### Your goal
Report how many lines of the listing below include the word "binder". Give nothing but the number.

### Input
□ □ □ □ □ □ □
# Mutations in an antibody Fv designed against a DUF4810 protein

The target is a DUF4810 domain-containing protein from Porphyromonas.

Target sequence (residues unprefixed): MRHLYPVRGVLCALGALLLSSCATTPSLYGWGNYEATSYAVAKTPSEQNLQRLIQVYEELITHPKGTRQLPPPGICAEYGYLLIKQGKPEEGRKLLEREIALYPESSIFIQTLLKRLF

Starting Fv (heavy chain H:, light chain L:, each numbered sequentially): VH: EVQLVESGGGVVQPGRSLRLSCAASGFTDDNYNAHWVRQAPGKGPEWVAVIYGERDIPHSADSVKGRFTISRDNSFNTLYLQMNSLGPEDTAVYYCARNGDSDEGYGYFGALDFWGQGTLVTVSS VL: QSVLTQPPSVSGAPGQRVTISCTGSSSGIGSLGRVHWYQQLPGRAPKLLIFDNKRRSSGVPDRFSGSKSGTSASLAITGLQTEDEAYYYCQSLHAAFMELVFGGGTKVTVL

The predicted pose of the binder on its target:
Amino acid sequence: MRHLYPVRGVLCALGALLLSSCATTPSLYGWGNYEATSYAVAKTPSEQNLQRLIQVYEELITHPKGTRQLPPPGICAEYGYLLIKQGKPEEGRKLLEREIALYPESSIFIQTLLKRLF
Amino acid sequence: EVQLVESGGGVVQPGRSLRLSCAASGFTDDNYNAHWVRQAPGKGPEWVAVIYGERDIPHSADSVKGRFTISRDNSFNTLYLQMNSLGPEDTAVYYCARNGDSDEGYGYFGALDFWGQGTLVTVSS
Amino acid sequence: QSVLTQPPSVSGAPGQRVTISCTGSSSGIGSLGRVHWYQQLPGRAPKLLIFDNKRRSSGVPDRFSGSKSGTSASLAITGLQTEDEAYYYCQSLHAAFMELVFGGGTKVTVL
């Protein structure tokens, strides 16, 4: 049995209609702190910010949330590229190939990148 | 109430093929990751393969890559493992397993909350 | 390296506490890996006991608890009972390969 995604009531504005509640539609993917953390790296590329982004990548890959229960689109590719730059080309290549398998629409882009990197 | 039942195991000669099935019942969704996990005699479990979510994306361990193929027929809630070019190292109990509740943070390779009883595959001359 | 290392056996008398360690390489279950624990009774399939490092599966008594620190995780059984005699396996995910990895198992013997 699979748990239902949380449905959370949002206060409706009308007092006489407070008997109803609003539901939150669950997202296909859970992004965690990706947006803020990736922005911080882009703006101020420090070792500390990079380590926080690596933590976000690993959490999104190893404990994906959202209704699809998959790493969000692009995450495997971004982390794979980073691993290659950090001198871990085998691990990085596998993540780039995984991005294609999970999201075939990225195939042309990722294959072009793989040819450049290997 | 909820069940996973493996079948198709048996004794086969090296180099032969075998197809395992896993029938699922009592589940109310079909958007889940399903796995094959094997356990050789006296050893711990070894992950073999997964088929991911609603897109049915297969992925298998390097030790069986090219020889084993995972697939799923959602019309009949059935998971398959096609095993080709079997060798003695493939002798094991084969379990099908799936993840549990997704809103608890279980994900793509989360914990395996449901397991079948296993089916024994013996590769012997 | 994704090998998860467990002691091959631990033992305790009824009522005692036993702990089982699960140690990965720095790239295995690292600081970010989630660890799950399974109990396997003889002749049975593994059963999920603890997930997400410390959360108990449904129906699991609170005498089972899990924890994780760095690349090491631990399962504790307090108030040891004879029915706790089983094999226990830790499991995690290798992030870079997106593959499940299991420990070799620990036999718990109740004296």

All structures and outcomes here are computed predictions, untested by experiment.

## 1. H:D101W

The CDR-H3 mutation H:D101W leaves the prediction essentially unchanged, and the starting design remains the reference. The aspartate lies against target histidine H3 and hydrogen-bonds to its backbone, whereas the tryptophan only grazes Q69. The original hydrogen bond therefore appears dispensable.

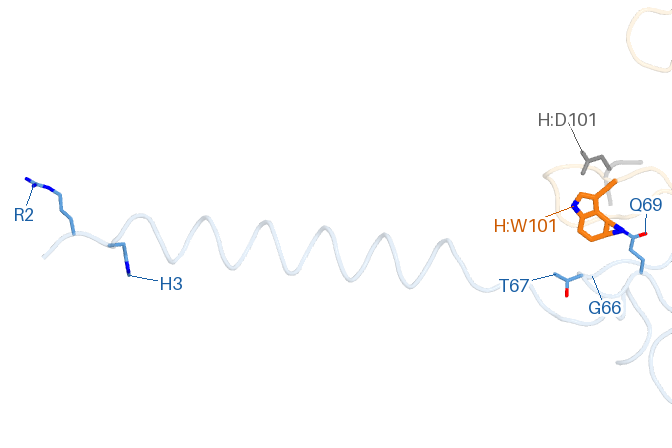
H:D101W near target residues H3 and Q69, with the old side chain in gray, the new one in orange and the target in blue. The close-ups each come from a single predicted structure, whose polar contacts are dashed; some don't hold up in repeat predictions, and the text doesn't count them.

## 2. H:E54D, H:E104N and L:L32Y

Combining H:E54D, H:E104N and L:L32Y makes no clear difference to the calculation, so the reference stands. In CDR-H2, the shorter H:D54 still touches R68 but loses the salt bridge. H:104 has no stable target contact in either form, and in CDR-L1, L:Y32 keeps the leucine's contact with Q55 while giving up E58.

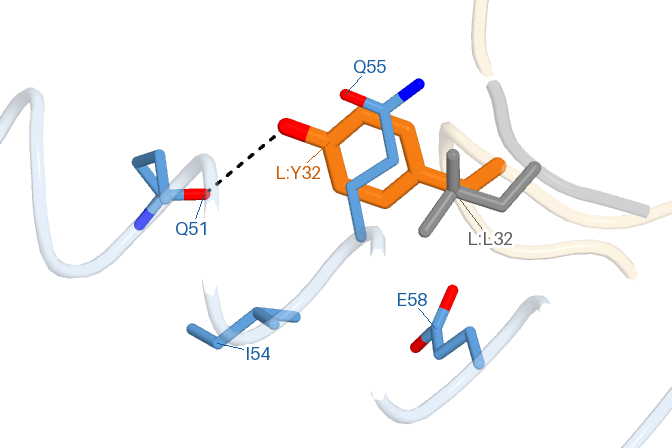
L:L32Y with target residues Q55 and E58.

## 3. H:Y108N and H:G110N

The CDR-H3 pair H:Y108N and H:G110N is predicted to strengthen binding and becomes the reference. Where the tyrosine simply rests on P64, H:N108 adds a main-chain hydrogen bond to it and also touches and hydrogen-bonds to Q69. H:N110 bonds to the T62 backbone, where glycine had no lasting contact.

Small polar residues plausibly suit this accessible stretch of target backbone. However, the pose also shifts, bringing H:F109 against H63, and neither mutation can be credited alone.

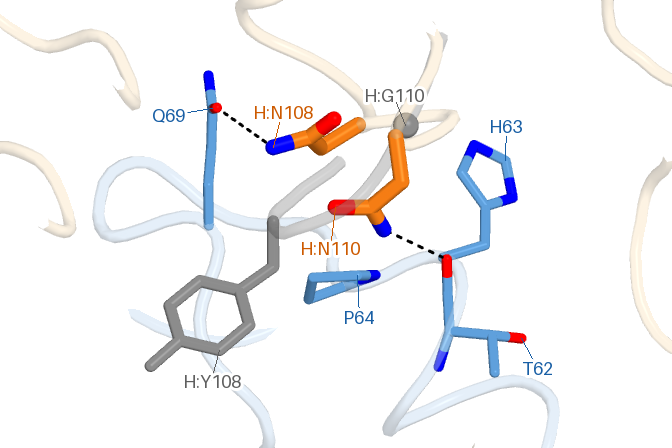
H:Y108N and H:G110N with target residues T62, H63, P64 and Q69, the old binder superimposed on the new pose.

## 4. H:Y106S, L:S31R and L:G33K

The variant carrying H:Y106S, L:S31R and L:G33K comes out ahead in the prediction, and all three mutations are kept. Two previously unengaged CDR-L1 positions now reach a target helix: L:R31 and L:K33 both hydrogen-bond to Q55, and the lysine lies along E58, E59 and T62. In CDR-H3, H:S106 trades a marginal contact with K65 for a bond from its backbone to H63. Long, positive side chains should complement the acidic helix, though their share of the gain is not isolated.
□ □ □ □ □ □ □
### Response below
2